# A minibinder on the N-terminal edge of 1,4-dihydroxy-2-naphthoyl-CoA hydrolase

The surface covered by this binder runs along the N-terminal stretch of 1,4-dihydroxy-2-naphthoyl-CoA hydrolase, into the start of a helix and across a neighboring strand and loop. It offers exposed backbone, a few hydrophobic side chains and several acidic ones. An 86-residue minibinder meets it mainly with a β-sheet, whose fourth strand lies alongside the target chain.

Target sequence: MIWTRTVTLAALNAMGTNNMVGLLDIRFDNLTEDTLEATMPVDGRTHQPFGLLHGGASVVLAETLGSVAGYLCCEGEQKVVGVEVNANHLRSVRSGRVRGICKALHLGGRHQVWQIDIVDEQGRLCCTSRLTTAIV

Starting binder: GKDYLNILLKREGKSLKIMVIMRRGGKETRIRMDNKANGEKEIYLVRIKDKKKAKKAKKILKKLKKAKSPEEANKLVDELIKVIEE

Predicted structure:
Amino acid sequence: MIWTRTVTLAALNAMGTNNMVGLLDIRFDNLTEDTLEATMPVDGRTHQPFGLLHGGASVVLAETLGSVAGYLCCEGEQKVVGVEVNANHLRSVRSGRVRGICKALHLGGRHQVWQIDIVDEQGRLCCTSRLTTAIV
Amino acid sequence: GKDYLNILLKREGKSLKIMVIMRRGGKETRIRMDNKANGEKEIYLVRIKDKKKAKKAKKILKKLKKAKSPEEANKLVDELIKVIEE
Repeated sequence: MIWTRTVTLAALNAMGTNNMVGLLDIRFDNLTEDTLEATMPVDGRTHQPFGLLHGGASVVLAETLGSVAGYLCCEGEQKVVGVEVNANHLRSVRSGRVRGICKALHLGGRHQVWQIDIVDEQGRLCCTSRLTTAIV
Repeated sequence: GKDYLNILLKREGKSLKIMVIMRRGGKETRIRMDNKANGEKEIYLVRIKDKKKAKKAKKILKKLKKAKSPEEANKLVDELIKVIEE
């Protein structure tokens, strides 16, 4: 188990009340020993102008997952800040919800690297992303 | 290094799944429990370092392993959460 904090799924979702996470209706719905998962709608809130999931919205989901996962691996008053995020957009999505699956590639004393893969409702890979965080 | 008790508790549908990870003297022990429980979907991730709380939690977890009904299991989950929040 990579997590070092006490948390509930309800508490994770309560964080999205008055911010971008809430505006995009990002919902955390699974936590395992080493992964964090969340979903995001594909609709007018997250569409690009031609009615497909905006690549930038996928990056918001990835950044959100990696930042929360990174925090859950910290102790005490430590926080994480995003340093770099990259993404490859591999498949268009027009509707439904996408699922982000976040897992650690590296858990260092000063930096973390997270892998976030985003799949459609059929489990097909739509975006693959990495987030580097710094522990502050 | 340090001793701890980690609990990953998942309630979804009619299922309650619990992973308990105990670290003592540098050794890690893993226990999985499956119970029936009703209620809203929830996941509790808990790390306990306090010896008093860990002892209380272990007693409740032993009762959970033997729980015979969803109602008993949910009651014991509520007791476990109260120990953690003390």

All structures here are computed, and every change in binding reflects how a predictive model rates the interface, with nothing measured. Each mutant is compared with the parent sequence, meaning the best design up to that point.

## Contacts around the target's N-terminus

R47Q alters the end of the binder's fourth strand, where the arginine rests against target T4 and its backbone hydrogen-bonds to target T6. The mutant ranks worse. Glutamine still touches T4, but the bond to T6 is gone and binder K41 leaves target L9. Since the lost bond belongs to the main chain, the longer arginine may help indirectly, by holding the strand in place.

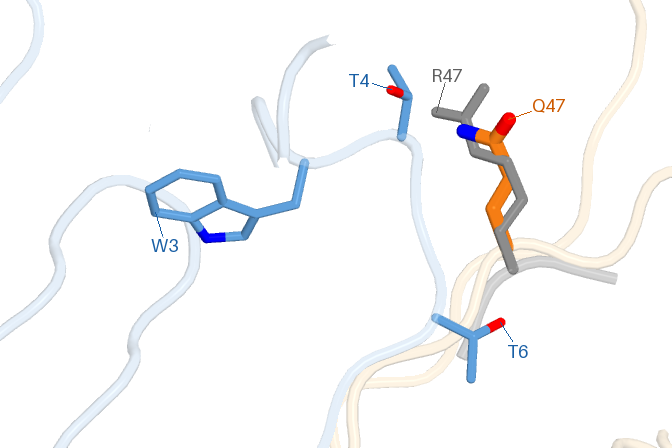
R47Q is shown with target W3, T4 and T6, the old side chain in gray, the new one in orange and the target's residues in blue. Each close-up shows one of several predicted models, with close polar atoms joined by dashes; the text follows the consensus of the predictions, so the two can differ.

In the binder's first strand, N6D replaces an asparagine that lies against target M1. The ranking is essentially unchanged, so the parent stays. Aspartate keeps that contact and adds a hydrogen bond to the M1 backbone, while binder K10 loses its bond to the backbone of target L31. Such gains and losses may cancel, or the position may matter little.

* What this task involves:
Transcribe the full listing exactly, but keep every image out of it.

* Answer box:
# A minibinder on the N-terminal edge of 1,4-dihydroxy-2-naphthoyl-CoA hydrolase

The surface covered by this binder runs along the N-terminal stretch of 1,4-dihydroxy-2-naphthoyl-CoA hydrolase, into the start of a helix and across a neighboring strand and loop. It offers exposed backbone, a few hydrophobic side chains and several acidic ones. An 86-residue minibinder meets it mainly with a β-sheet, whose fourth strand lies alongside the target chain.

Target sequence: MIWTRTVTLAALNAMGTNNMVGLLDIRFDNLTEDTLEATMPVDGRTHQPFGLLHGGASVVLAETLGSVAGYLCCEGEQKVVGVEVNANHLRSVRSGRVRGICKALHLGGRHQVWQIDIVDEQGRLCCTSRLTTAIV

Starting binder: GKDYLNILLKREGKSLKIMVIMRRGGKETRIRMDNKANGEKEIYLVRIKDKKKAKKAKKILKKLKKAKSPEEANKLVDELIKVIEE

Predicted structure:
Amino acid sequence: MIWTRTVTLAALNAMGTNNMVGLLDIRFDNLTEDTLEATMPVDGRTHQPFGLLHGGASVVLAETLGSVAGYLCCEGEQKVVGVEVNANHLRSVRSGRVRGICKALHLGGRHQVWQIDIVDEQGRLCCTSRLTTAIV
Amino acid sequence: GKDYLNILLKREGKSLKIMVIMRRGGKETRIRMDNKANGEKEIYLVRIKDKKKAKKAKKILKKLKKAKSPEEANKLVDELIKVIEE
Repeated sequence: MIWTRTVTLAALNAMGTNNMVGLLDIRFDNLTEDTLEATMPVDGRTHQPFGLLHGGASVVLAETLGSVAGYLCCEGEQKVVGVEVNANHLRSVRSGRVRGICKALHLGGRHQVWQIDIVDEQGRLCCTSRLTTAIV
Repeated sequence: GKDYLNILLKREGKSLKIMVIMRRGGKETRIRMDNKANGEKEIYLVRIKDKKKAKKAKKILKKLKKAKSPEEANKLVDELIKVIEE
């Protein structure tokens, strides 16, 4: 188990009340020993102008997952800040919800690297992303 | 290094799944429990370092392993959460 904090799924979702996470209706719905998962709608809130999931919205989901996962691996008053995020957009999505699956590639004393893969409702890979965080 | 008790508790549908990870003297022990429980979907991730709380939690977890009904299991989950929040 990579997590070092006490948390509930309800508490994770309560964080999205008055911010971008809430505006995009990002919902955390699974936590395992080493992964964090969340979903995001594909609709007018997250569409690009031609009615497909905006690549930038996928990056918001990835950044959100990696930042929360990174925090859950910290102790005490430590926080994480995003340093770099990259993404490859591999498949268009027009509707439904996408699922982000976040897992650690590296858990260092000063930096973390997270892998976030985003799949459609059929489990097909739509975006693959990495987030580097710094522990502050 | 340090001793701890980690609990990953998942309630979804009619299922309650619990992973308990105990670290003592540098050794890690893993226990999985499956119970029936009703209620809203929830996941509790808990790390306990306090010896008093860990002892209380272990007693409740032993009762959970033997729980015979969803109602008993949910009651014991509520007791476990109260120990953690003390």

All structures here are computed, and every change in binding reflects how a predictive model rates the interface, with nothing measured. Each mutant is compared with the parent sequence, meaning the best design up to that point.

## Contacts around the target's N-terminus

R47Q alters the end of the binder's fourth strand, where the arginine rests against target T4 and its backbone hydrogen-bonds to target T6. The mutant ranks worse. Glutamine still touches T4, but the bond to T6 is gone and binder K41 leaves target L9. Since the lost bond belongs to the main chain, the longer arginine may help indirectly, by holding the strand in place.

R47Q is shown with target W3, T4 and T6, the old side chain in gray, the new one in orange and the target's residues in blue. Each close-up shows one of several predicted models, with close polar atoms joined by dashes; the text follows the consensus of the predictions, so the two can differ.

In the binder's first strand, N6D replaces an asparagine that lies against target M1. The ranking is essentially unchanged, so the parent stays. Aspartate keeps that contact and adds a hydrogen bond to the M1 backbone, while binder K10 loses its bond to the backbone of target L31. Such gains and losses may cancel, or the position may matter little.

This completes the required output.